Sweden’s Ambassador to Egypt, Charlotta Sparre, encouraged Egypt to look forward to the future in a meeting with journalists at the embassy on Monday morning. (Photo courtesy of Embassy of Sweden in Cairo)

Sweden’s Ambassador to Egypt, Charlotta Sparre, encouraged Egypt to look forward to the future in a meeting with journalists at the embassy on Monday morning.
(Photo courtesy of Embassy of Sweden in Cairo)

Sweden’s Ambassador to Egypt, Charlotta Sparre, encouraged Egypt to look forward to the future in a meeting with journalists at the embassy on Monday morning.

Sparre told reporters of her diplomatic background which included postings in Jordan, Brussels and a previous stint in Egypt. She expressed her love for Egypt, highlighting various aspects of art and culture.

On Egypt’s current political situation, Sparre stressed that strengthening the economy is a vital part of the transition. She said “It will be important for every Egyptian to say ‘roll up your sleeves and do the required work’ that is easier said than done but it will have to a simultaneous process of economic and political development.”

In response to a question as to how she viewed the ouster of former president Mohamed Morsi, Sparre said, “I see it as a change of regime, 30 June was clearly a question of people taking to the streets and showing their discontent with what was. I think there could have been other ways of possibly dealing with the rest of the process. I think what is important now is to move ahead.”

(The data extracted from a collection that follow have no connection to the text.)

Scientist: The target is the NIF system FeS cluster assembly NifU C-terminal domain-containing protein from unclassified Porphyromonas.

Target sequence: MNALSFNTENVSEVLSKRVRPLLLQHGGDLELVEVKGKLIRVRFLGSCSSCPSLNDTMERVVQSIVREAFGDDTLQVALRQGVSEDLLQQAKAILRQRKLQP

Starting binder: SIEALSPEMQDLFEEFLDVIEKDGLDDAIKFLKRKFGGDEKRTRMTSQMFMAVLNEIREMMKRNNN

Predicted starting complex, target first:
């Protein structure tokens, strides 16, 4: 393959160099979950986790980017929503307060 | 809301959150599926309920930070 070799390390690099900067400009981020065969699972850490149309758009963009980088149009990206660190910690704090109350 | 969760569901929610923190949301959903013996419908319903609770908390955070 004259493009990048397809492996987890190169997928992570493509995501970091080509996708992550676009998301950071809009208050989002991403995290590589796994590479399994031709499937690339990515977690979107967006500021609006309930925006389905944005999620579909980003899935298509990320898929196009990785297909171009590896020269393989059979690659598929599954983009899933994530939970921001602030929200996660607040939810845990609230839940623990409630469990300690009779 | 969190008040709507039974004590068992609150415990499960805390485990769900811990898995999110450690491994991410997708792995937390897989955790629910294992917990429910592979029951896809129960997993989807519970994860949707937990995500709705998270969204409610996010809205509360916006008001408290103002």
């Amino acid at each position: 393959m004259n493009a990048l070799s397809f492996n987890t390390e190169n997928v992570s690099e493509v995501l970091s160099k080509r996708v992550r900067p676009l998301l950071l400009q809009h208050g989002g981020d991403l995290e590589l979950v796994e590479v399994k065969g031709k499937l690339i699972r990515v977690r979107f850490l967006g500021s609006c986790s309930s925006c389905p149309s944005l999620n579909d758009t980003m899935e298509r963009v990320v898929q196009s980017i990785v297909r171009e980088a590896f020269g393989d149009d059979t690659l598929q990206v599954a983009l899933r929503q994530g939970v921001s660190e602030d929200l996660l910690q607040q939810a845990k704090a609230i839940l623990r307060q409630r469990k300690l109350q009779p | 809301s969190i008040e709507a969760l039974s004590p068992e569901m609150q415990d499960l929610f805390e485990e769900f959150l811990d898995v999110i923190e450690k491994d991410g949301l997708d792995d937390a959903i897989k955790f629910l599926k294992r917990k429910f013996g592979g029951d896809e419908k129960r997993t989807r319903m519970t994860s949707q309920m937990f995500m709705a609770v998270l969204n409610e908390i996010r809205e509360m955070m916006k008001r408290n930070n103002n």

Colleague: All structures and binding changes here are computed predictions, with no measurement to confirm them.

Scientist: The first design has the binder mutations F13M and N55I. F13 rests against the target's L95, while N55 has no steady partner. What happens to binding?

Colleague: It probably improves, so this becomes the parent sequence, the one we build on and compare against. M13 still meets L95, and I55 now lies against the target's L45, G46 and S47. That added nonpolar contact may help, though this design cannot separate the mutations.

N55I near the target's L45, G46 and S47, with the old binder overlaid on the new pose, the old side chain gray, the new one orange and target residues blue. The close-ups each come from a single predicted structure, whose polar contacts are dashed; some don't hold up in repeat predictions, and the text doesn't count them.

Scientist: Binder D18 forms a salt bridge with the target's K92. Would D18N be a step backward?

Asked about the new draft constitution, which will be put to referendum in mid-January, Sparre said that the constitutional process and the upcoming elections “lay a foundation for development for the future.” She pointed out “A constitution, however much it is a fundamental framework, in the end it is the question of how it is implemented that will make the difference on the ground.”She stressed the importance for Egyptians to discuss the draft constitution to ensure that they are all a part of the process.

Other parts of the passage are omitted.